La grande majorité des bureaux de vote dans l’UE n’est pas adaptée, pour tout ou partie, aux besoins des personnes atteintes de différents types de handicap. Dans huit États membres, il n’existe pas d’autres formes de vote, ce qui signifie que toute personne qui se trouve dans l’impossibilité de se rendre au bureau de vote ne pourra pas participer au scrutin. Dans pas moins de 18 États membres, les électeurs aveugles ne peuvent voter par leurs propres moyens sans assistance, tandis que dans près d’un tiers des pays de l’UE, les personnes qui reçoivent des soins à long terme dans les hôpitaux n’ont aucune possibilité de participer aux élections.

Les intervenants ont particulièrement insisté sur le caractère inquiétant de la privation du droit de vote.

Quelque 800 000 citoyens de l’Union dans 16 de ses États membres sont privés par les règles nationales de leur droit de participer aux élections au Parlement européen en raison de leur handicap ou de problèmes liés à leur santé mentale, a fait valoir M. Pater. Dans neuf États de l’Union, ils perdent automatiquement leur droit de vote lorsqu’ils se voient retirer leur capacité juridique ou lorsqu’il leur est désigné un tuteur.

Dans sept pays, c’est-à-dire en Belgique, en République Tchèque, en France, en Hongrie, à Malte, au Portugal et en Slovénie, leur capacité à voter fait l’objet d’une évaluation au cas par cas.

Cet état de fait peut produire des situations absurdes, comme l’a souligné M. Alejandro Moledo, du Forum européen des personnes handicapées. Il a fait état du cas d’un citoyen espagnol qui lors de l’évaluation de l’opportunité de lui restituer son droit de vote, a dû répondre à des questions telles que: Quelle est la vitesse de la lumière?.

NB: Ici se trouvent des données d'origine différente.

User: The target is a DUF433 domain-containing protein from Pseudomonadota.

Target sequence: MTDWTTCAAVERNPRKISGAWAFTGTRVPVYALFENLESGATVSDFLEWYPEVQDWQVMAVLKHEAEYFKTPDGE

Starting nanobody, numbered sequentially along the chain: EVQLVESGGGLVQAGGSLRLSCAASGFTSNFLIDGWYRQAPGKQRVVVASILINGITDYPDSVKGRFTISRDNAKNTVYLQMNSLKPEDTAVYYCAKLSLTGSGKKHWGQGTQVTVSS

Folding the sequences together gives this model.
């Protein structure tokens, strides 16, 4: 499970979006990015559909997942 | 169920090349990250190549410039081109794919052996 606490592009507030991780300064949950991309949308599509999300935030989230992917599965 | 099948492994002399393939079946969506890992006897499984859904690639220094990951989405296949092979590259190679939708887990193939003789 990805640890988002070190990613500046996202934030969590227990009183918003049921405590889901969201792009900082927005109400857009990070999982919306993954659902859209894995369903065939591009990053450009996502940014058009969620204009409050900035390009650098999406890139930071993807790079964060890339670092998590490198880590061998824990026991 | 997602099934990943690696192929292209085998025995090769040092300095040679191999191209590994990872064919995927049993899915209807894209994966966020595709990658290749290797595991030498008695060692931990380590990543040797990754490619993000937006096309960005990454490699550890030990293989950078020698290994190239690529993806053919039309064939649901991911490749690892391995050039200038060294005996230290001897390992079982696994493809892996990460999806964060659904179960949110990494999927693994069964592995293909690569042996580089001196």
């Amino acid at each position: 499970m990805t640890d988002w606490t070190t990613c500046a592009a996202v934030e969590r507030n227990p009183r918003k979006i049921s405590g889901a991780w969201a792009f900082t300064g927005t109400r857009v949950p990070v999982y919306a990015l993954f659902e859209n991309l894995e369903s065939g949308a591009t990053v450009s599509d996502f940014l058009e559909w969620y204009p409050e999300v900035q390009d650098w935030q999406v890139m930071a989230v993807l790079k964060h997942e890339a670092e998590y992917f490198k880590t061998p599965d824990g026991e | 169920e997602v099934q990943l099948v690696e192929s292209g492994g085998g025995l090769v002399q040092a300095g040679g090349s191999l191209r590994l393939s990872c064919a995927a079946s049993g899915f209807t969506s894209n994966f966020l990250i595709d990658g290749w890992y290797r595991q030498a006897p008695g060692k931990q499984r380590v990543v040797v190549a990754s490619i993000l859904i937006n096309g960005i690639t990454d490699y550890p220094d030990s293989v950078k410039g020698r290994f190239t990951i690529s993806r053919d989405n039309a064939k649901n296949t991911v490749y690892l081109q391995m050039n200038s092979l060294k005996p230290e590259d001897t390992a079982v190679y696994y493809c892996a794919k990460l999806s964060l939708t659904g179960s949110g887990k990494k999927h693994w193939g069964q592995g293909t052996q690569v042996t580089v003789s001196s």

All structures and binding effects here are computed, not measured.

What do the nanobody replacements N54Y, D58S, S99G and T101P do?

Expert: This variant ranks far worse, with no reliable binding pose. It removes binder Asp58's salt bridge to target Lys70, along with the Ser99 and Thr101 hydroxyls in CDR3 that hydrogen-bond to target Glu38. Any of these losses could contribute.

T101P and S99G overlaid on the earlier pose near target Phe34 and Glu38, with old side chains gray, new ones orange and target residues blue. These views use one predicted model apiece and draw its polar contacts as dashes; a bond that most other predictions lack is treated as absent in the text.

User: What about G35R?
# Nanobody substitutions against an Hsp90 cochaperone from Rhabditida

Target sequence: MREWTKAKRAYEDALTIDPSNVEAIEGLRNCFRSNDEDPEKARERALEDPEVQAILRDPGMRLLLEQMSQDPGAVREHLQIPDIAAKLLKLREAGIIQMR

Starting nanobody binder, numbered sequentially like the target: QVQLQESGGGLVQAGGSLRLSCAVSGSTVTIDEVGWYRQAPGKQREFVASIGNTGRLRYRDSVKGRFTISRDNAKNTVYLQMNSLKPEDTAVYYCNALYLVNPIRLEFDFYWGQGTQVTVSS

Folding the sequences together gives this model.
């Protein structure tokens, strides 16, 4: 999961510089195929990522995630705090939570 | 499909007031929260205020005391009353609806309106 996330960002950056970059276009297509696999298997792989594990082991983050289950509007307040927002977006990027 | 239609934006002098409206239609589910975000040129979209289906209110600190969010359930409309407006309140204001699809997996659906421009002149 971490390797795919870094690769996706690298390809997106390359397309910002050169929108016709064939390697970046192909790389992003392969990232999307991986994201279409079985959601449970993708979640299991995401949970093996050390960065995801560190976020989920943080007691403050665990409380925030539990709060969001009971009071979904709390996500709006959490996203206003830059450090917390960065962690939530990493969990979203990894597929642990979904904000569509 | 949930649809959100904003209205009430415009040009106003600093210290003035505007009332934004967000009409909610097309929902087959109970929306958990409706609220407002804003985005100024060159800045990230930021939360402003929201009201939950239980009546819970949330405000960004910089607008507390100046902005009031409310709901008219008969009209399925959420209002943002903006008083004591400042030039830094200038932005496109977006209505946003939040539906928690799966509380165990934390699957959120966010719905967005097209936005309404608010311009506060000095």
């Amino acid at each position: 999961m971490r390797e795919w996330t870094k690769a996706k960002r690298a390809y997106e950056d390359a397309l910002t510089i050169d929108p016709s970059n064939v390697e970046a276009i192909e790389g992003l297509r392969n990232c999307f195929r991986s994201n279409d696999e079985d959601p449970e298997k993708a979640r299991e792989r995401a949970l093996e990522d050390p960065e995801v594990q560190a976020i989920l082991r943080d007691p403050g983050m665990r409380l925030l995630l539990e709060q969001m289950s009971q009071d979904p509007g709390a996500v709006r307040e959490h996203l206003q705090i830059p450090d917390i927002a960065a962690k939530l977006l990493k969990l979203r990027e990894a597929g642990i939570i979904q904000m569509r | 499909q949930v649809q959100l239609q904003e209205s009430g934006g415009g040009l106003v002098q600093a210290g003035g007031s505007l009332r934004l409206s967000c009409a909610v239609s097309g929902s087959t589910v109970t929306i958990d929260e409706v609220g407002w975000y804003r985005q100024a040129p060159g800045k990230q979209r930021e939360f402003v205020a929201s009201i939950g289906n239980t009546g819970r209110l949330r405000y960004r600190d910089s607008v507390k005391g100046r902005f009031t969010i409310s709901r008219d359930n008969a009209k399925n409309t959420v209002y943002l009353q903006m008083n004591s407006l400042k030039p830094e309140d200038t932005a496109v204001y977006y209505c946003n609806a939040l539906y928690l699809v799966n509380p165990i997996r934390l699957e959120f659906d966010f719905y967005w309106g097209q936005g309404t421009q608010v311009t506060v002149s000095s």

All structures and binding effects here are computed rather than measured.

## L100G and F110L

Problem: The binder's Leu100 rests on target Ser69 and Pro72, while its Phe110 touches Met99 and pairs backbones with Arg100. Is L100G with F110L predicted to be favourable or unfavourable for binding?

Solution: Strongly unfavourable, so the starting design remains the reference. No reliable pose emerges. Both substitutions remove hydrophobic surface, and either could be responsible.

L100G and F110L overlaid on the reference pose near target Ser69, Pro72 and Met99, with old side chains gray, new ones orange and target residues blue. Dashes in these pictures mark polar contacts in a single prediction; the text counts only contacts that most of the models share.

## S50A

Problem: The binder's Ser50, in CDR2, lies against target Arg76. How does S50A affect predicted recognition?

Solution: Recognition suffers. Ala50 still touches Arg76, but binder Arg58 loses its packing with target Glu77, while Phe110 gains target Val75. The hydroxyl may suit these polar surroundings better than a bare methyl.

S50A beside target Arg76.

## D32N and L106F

Sensibiliser davantage à la situation des personnes privées de leur droit de vote constitue l’un des objectifs de la campagne #EUDisabilityVote du Forum européen des personnes handicapées, a ajouté M. Moledo. Parmi d’autres campagnes lancées par ce même Forum, il convient de relever celle sur les efforts déployés pour rendre les élections européennes accessibles à tous, ainsi que sur les histoires vécues par les personnes handicapées et ce qu’elles ont entrepris pour exercer leur droit de vote.

M. Sephen Clark, qui est chargé de la campagne «Cette fois, je vote» du Parlement européen, a déclaré que ce dernier veillait soigneusement à faire en sorte que ladite campagne soit accessible à tous, en prévoyant des sous-titres pour son matériel vidéo, ainsi qu’en mettant à disposition des versions doublées et une interprétation en langue des signes pour tous les types d’information. De même, des lignes directrices sont fournies au personnel et aux bénévoles de manière à prévenir tout type de discrimination à l’encontre des personnes handicapées.

M. Pater a indiqué qu’en dépit du sombre tableau de la situation de l’UE que brossait son rapport en matière de participation des personnes handicapées aux prochaines élections, l’avenir n’est pas encore compromis. Plusieurs États membres ont proposé des solutions qui permettent aux personnes handicapées d’exercer ce droit. Par exemple, dans huit pays de l’UE, ces dernières sont autorisées à voter par correspondance; en outre, l’Estonie et la Belgique ont mis en place un vote électronique.

Nous devrions nous attacher à ces réalisations positives. Si l’on mettait en œuvre les bonnes pratiques de tous les pays, l’on obtiendrait un système idéal dans lequel chaque citoyen de l’Union handicapé jouirait non seulement de la plénitude de son droit de vote, mais serait également en mesure de choisir la manière qui lui convient le mieux de participer au scrutin, a déclaré M. Pater.

Il est temps de nous mettre à l’ouvrage. À présent, il est temps d’agir, a-t-il conclu.